** WORK INSTRUCTIONS **
Reproduce the data exactly as given, except for any images.

** Stored data **
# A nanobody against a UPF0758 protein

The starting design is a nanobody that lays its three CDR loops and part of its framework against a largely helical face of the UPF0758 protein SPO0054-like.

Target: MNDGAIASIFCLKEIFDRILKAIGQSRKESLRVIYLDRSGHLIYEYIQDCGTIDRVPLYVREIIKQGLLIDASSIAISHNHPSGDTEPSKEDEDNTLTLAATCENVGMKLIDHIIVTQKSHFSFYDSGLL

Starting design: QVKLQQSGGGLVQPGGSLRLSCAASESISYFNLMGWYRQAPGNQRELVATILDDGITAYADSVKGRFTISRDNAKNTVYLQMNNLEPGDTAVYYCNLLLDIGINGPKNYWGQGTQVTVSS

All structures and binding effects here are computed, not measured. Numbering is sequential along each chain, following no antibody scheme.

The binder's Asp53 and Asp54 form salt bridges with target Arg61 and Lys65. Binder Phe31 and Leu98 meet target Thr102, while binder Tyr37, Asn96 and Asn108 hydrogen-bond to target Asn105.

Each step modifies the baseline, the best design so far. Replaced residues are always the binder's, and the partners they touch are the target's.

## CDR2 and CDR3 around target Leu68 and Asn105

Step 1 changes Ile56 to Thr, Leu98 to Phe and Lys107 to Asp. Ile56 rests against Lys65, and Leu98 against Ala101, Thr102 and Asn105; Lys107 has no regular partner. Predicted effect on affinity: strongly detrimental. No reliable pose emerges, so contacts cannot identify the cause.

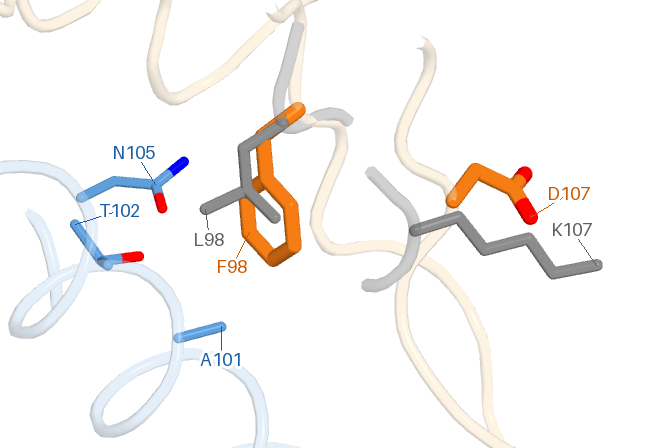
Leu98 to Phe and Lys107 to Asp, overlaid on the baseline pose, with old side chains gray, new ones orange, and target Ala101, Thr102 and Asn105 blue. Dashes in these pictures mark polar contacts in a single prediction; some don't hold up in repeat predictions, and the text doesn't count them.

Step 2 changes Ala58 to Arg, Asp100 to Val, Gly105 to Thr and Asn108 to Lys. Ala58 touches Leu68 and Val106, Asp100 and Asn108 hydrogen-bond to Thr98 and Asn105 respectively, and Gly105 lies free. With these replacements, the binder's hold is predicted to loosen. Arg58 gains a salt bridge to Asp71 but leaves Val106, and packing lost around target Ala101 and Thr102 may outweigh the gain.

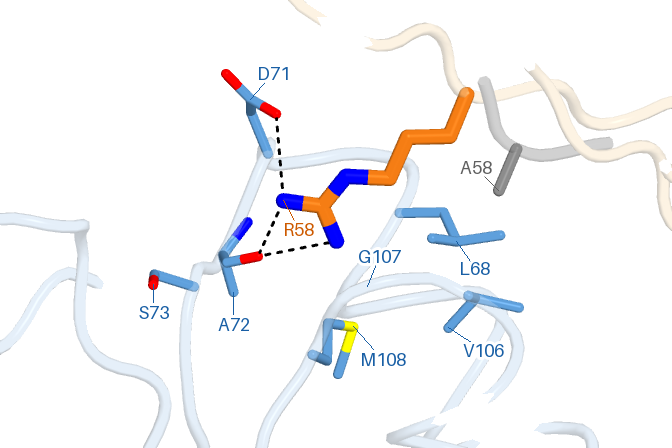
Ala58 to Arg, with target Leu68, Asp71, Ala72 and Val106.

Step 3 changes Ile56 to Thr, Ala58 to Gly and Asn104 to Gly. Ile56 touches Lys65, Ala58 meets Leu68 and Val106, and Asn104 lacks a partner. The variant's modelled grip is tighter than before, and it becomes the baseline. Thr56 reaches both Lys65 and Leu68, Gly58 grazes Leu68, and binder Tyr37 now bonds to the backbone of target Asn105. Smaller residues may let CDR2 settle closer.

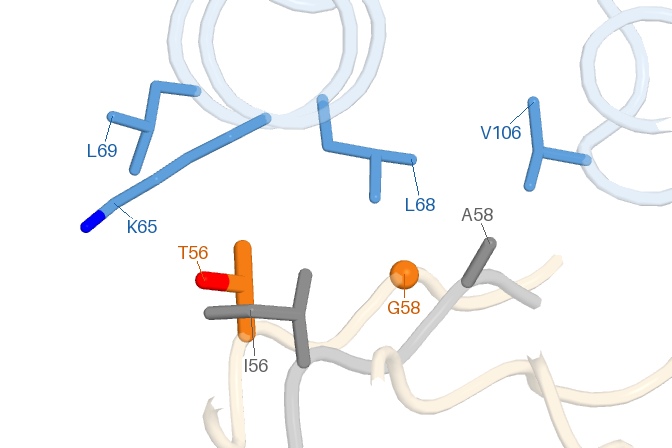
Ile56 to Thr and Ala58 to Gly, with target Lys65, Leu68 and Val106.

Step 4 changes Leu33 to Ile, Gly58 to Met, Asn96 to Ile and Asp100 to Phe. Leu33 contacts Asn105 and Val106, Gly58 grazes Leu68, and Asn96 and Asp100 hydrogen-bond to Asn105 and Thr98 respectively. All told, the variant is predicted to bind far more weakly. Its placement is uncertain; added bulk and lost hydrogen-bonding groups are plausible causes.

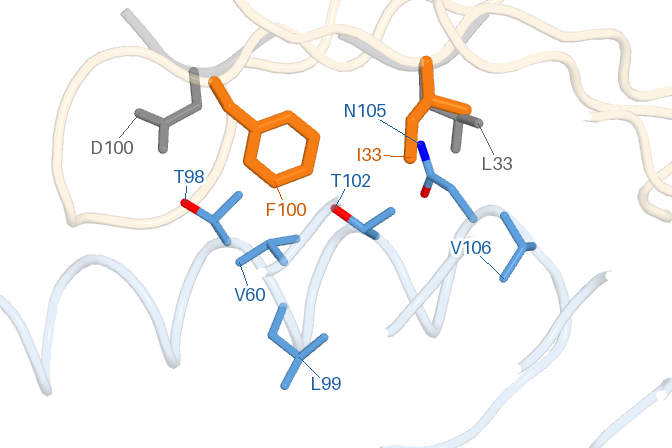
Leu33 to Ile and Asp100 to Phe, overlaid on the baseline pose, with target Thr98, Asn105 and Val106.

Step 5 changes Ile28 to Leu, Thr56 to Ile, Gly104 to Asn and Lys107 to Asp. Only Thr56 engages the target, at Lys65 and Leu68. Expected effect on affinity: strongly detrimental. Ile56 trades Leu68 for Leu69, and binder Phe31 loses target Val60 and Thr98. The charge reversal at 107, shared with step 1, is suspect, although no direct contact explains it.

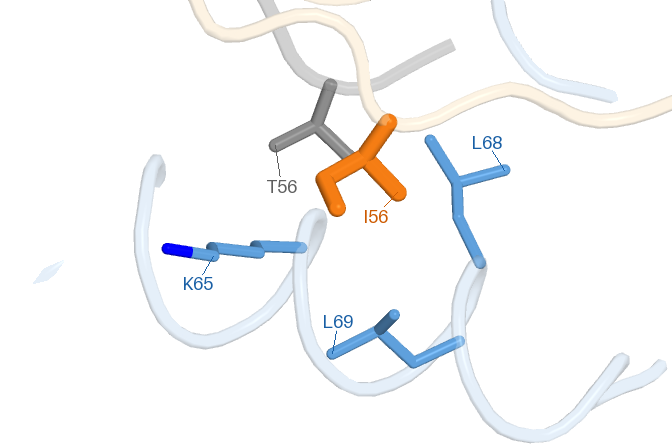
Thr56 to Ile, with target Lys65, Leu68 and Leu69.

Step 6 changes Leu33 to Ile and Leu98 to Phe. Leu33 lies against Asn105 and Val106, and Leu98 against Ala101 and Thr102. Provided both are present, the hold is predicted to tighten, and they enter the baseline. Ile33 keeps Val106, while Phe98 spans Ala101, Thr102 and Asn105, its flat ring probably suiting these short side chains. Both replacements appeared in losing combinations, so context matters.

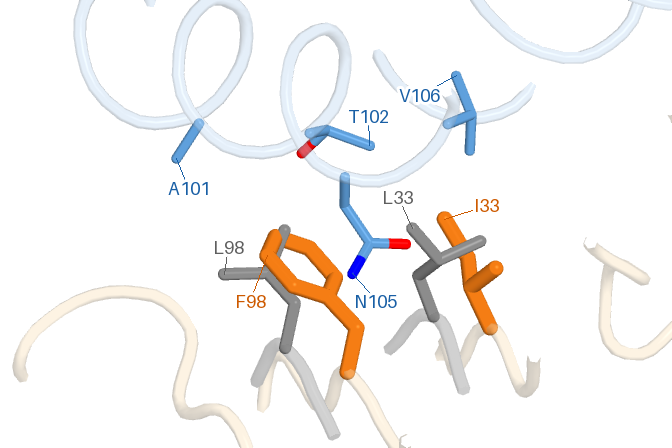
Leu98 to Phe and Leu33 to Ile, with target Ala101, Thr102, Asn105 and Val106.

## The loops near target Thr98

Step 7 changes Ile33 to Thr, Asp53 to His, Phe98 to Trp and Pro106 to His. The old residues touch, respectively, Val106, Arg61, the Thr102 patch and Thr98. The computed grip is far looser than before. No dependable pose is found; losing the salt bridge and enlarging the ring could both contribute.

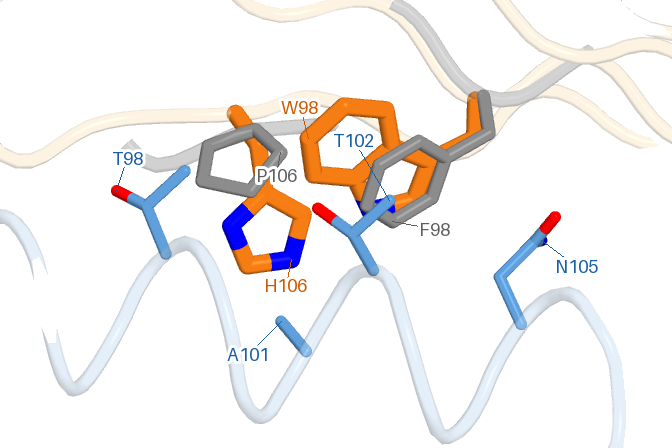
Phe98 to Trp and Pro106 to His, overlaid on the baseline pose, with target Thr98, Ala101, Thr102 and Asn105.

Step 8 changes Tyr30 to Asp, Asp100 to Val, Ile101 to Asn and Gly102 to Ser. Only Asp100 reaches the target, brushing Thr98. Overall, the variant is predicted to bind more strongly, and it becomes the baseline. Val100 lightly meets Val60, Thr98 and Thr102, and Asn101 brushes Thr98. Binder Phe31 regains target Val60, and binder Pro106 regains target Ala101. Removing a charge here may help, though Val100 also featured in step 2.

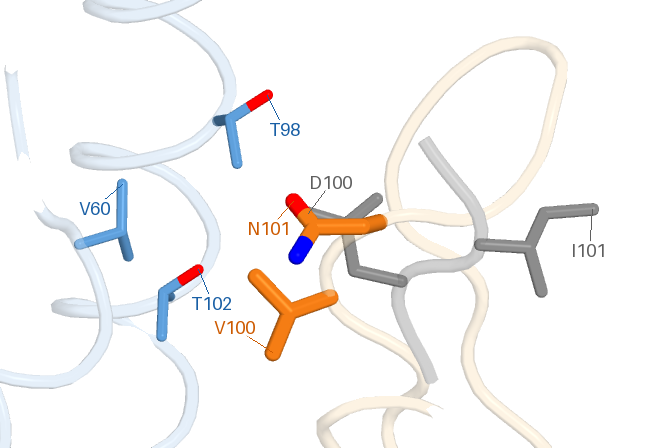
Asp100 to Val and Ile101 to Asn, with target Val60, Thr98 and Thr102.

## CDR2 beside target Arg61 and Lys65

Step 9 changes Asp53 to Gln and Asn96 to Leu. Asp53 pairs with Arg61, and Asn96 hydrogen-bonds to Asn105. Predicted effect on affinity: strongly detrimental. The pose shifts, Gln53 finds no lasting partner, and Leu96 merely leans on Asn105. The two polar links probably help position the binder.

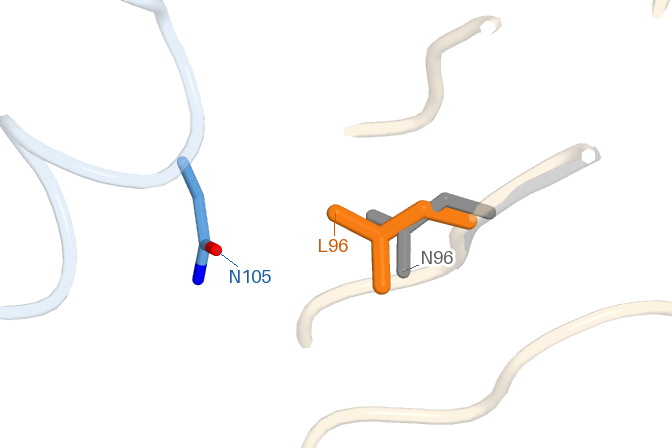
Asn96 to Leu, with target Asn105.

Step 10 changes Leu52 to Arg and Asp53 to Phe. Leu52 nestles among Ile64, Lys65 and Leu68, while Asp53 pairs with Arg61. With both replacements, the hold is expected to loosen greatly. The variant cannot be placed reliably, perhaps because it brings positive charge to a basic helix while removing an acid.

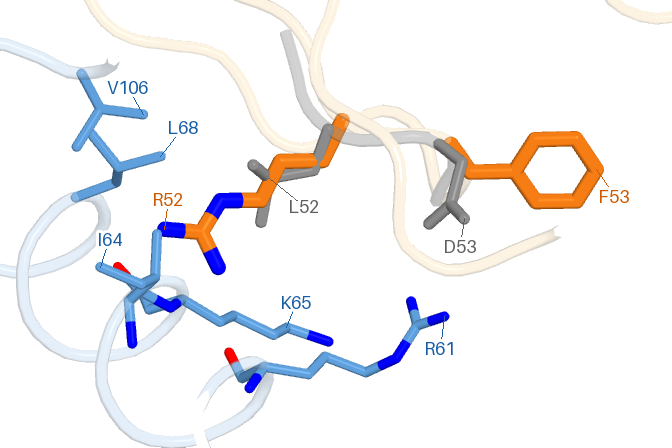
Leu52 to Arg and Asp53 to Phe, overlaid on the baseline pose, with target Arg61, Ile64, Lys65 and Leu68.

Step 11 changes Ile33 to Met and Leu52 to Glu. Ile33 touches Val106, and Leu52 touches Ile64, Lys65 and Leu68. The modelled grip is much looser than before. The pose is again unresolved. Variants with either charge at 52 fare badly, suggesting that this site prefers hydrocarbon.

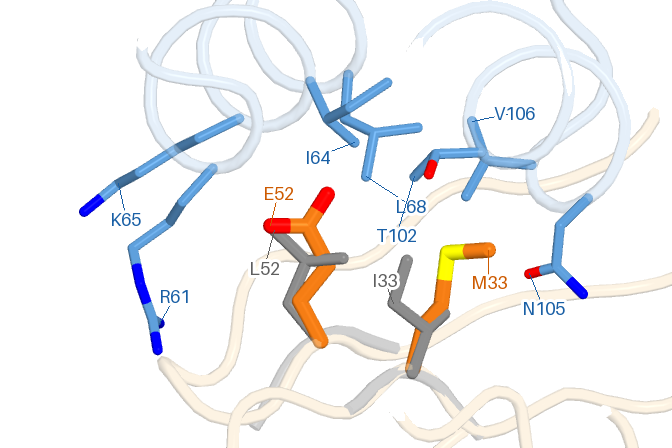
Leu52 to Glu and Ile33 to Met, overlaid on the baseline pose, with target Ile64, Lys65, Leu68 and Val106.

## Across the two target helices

** EXERCISE RESPONSE **
# A nanobody against a UPF0758 protein

The starting design is a nanobody that lays its three CDR loops and part of its framework against a largely helical face of the UPF0758 protein SPO0054-like.

Target: MNDGAIASIFCLKEIFDRILKAIGQSRKESLRVIYLDRSGHLIYEYIQDCGTIDRVPLYVREIIKQGLLIDASSIAISHNHPSGDTEPSKEDEDNTLTLAATCENVGMKLIDHIIVTQKSHFSFYDSGLL

Starting design: QVKLQQSGGGLVQPGGSLRLSCAASESISYFNLMGWYRQAPGNQRELVATILDDGITAYADSVKGRFTISRDNAKNTVYLQMNNLEPGDTAVYYCNLLLDIGINGPKNYWGQGTQVTVSS

All structures and binding effects here are computed, not measured. Numbering is sequential along each chain, following no antibody scheme.

The binder's Asp53 and Asp54 form salt bridges with target Arg61 and Lys65. Binder Phe31 and Leu98 meet target Thr102, while binder Tyr37, Asn96 and Asn108 hydrogen-bond to target Asn105.

Each step modifies the baseline, the best design so far. Replaced residues are always the binder's, and the partners they touch are the target's.

## CDR2 and CDR3 around target Leu68 and Asn105

Step 1 changes Ile56 to Thr, Leu98 to Phe and Lys107 to Asp. Ile56 rests against Lys65, and Leu98 against Ala101, Thr102 and Asn105; Lys107 has no regular partner. Predicted effect on affinity: strongly detrimental. No reliable pose emerges, so contacts cannot identify the cause.

Leu98 to Phe and Lys107 to Asp, overlaid on the baseline pose, with old side chains gray, new ones orange, and target Ala101, Thr102 and Asn105 blue. Dashes in these pictures mark polar contacts in a single prediction; some don't hold up in repeat predictions, and the text doesn't count them.

Step 2 changes Ala58 to Arg, Asp100 to Val, Gly105 to Thr and Asn108 to Lys. Ala58 touches Leu68 and Val106, Asp100 and Asn108 hydrogen-bond to Thr98 and Asn105 respectively, and Gly105 lies free. With these replacements, the binder's hold is predicted to loosen. Arg58 gains a salt bridge to Asp71 but leaves Val106, and packing lost around target Ala101 and Thr102 may outweigh the gain.

Ala58 to Arg, with target Leu68, Asp71, Ala72 and Val106.

Step 3 changes Ile56 to Thr, Ala58 to Gly and Asn104 to Gly. Ile56 touches Lys65, Ala58 meets Leu68 and Val106, and Asn104 lacks a partner. The variant's modelled grip is tighter than before, and it becomes the baseline. Thr56 reaches both Lys65 and Leu68, Gly58 grazes Leu68, and binder Tyr37 now bonds to the backbone of target Asn105. Smaller residues may let CDR2 settle closer.

Ile56 to Thr and Ala58 to Gly, with target Lys65, Leu68 and Val106.

Step 4 changes Leu33 to Ile, Gly58 to Met, Asn96 to Ile and Asp100 to Phe. Leu33 contacts Asn105 and Val106, Gly58 grazes Leu68, and Asn96 and Asp100 hydrogen-bond to Asn105 and Thr98 respectively. All told, the variant is predicted to bind far more weakly. Its placement is uncertain; added bulk and lost hydrogen-bonding groups are plausible causes.

Leu33 to Ile and Asp100 to Phe, overlaid on the baseline pose, with target Thr98, Asn105 and Val106.

Step 5 changes Ile28 to Leu, Thr56 to Ile, Gly104 to Asn and Lys107 to Asp. Only Thr56 engages the target, at Lys65 and Leu68. Expected effect on affinity: strongly detrimental. Ile56 trades Leu68 for Leu69, and binder Phe31 loses target Val60 and Thr98. The charge reversal at 107, shared with step 1, is suspect, although no direct contact explains it.

Thr56 to Ile, with target Lys65, Leu68 and Leu69.

Step 6 changes Leu33 to Ile and Leu98 to Phe. Leu33 lies against Asn105 and Val106, and Leu98 against Ala101 and Thr102. Provided both are present, the hold is predicted to tighten, and they enter the baseline. Ile33 keeps Val106, while Phe98 spans Ala101, Thr102 and Asn105, its flat ring probably suiting these short side chains. Both replacements appeared in losing combinations, so context matters.

Leu98 to Phe and Leu33 to Ile, with target Ala101, Thr102, Asn105 and Val106.

## The loops near target Thr98

Step 7 changes Ile33 to Thr, Asp53 to His, Phe98 to Trp and Pro106 to His. The old residues touch, respectively, Val106, Arg61, the Thr102 patch and Thr98. The computed grip is far looser than before. No dependable pose is found; losing the salt bridge and enlarging the ring could both contribute.

Phe98 to Trp and Pro106 to His, overlaid on the baseline pose, with target Thr98, Ala101, Thr102 and Asn105.

Step 8 changes Tyr30 to Asp, Asp100 to Val, Ile101 to Asn and Gly102 to Ser. Only Asp100 reaches the target, brushing Thr98. Overall, the variant is predicted to bind more strongly, and it becomes the baseline. Val100 lightly meets Val60, Thr98 and Thr102, and Asn101 brushes Thr98. Binder Phe31 regains target Val60, and binder Pro106 regains target Ala101. Removing a charge here may help, though Val100 also featured in step 2.

Asp100 to Val and Ile101 to Asn, with target Val60, Thr98 and Thr102.

## CDR2 beside target Arg61 and Lys65

Step 9 changes Asp53 to Gln and Asn96 to Leu. Asp53 pairs with Arg61, and Asn96 hydrogen-bonds to Asn105. Predicted effect on affinity: strongly detrimental. The pose shifts, Gln53 finds no lasting partner, and Leu96 merely leans on Asn105. The two polar links probably help position the binder.

Asn96 to Leu, with target Asn105.

Step 10 changes Leu52 to Arg and Asp53 to Phe. Leu52 nestles among Ile64, Lys65 and Leu68, while Asp53 pairs with Arg61. With both replacements, the hold is expected to loosen greatly. The variant cannot be placed reliably, perhaps because it brings positive charge to a basic helix while removing an acid.

Leu52 to Arg and Asp53 to Phe, overlaid on the baseline pose, with target Arg61, Ile64, Lys65 and Leu68.

Step 11 changes Ile33 to Met and Leu52 to Glu. Ile33 touches Val106, and Leu52 touches Ile64, Lys65 and Leu68. The modelled grip is much looser than before. The pose is again unresolved. Variants with either charge at 52 fare badly, suggesting that this site prefers hydrocarbon.

Leu52 to Glu and Ile33 to Met, overlaid on the baseline pose, with target Ile64, Lys65, Leu68 and Val106.

## Across the two target helices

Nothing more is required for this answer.